2. Add one box of instant pudding mix to your cake’s dry ingredients. Vanilla with your yellow cake would taste nice.
3. Separate the white from the yolk of one egg used in the recipe and use only the yolk.
4. Try brushing your cakes with simple syrup to keep them moist. You might even want to add a little flavoring or liquor. But don’t oversoak the cake.
It’s not necessary to use all these hints on one cake. Experiment to see which method you prefer.
Dear Heloise: I make a gelatin (molded) salad that my family loves. It’s become a tradition to have it every Thanksgiving. This year, we’ll be celebrating Thanksgiving outdoors, and as you probably know, it’s very warm here on Thanksgiving. I want the gelatin to stay firm in warm weather. Any hints on how to do that?
— Georgette T., Hollywood, Florida
Georgette, to help your gelatin stay firm, add one teaspoon of white vinegar to the recipe. Also, take the serving plate and put it in the freezer the night before so that it’s nice and cold.
If you like this simple hint with vinegar, you’ll find many more and a few tasty recipes in my pamphlet Heloise’s Fantabulous Vinegar Hints and More. To get a copy, send $5, along with a stamped (70 cents), self-addressed, long envelope, to: Heloise/Vinegar, P.O. Box 795001, San Antonio, TX 78279-5001. Or you can order it online at www.Heloise.com. Did you know that vinegar can clean out the lime deposits in a kettle and do so much more around the house?
Fresh veggies from Uncle Sam?
Dear Heloise: I recently read an article that made a lot of sense.
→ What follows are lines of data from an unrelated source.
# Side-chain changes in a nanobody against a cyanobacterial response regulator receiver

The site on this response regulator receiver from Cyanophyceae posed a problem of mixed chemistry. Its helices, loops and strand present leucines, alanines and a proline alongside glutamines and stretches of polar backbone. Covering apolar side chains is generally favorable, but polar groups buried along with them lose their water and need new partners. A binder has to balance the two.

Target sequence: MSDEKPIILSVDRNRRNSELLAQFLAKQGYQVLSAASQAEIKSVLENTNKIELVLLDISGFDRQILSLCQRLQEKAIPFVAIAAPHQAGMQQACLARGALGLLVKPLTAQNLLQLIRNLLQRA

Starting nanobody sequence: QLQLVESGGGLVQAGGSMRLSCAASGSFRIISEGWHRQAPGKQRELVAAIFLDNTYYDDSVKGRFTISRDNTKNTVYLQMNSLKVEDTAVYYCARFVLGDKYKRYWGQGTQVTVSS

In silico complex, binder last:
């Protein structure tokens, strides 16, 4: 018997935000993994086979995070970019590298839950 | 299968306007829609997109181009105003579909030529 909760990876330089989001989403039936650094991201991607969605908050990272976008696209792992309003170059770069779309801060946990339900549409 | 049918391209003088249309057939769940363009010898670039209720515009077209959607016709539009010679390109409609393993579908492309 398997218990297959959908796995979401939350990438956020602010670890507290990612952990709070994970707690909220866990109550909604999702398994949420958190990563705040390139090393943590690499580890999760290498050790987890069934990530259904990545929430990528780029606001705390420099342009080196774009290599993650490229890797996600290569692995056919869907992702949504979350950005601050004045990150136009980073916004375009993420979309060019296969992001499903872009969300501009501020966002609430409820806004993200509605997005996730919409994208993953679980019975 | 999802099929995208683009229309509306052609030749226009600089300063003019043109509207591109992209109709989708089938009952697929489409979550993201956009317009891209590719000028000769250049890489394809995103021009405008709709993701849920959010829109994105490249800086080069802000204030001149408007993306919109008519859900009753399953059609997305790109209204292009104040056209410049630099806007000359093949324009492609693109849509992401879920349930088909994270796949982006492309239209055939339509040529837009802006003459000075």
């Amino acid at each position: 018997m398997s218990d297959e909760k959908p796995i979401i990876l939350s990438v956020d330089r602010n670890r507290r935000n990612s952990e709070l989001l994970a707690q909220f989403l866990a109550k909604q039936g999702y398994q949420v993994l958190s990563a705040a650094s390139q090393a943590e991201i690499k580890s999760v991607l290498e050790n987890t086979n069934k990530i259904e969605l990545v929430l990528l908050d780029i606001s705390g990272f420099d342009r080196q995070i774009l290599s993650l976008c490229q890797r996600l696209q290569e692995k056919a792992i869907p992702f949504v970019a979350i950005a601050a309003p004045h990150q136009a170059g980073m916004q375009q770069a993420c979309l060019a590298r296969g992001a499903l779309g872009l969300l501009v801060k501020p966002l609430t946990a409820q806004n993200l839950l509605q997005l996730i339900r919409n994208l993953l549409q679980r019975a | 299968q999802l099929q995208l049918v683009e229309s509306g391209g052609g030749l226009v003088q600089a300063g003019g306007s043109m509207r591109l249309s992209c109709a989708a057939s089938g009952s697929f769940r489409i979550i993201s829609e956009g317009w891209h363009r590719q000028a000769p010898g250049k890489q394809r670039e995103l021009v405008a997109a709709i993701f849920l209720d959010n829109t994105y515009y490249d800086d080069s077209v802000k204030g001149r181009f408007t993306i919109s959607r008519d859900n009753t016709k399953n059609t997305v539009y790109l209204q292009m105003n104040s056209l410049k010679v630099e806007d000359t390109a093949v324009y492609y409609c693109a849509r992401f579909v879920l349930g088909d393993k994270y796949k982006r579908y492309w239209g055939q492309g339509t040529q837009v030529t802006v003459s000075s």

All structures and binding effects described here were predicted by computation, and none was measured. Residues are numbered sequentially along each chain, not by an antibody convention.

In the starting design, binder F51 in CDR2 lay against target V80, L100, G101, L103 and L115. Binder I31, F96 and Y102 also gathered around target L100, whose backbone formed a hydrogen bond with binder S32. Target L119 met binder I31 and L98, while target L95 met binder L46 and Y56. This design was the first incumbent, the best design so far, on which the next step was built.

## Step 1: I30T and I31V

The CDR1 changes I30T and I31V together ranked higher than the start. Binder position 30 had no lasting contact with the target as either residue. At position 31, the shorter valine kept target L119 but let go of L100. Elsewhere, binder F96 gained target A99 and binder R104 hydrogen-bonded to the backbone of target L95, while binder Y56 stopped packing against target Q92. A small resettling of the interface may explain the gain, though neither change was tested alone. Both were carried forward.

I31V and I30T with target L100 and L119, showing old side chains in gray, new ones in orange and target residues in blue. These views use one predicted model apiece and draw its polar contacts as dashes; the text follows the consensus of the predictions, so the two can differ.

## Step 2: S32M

It championed the cause of Medicare and Medicaid paying for fresh vegetables and fruit for people 65 and over who have various health problems, such as heart disease, diabetes, etc. It’s preventive medicine to encourage people to eat healthier, and it’s a boon to American farmers. There could be a dollar limit per month, per person, but it would help many people avoid complications due to dietary deficiencies, and in the long run it would cut down on health care costs.
— Keith L. in San Antonio
Keith, it’s a great idea. However, the cost of administering such a program might be prohibitive. Still, it could benefit many people and provide much-needed nutrition to so many Americans.
Dear Heloise: I love and use a lot of bananas in my recipes, but I’ve heard it’s possible the banana as we know it will be extinct soon. Is this true, and if so, why?
— Brenda G., Hillsboro, Ore.
Brenda, the most common banana in American stores is the Cavendish. In 1992, a new type of fungus was discovered in Asia that had a devastating effect on the Cavendish. This fungus has wiped out banana plantations in many parts of the world. There are other varieties of bananas, of course, but the future of the Cavendish banana is still unknown.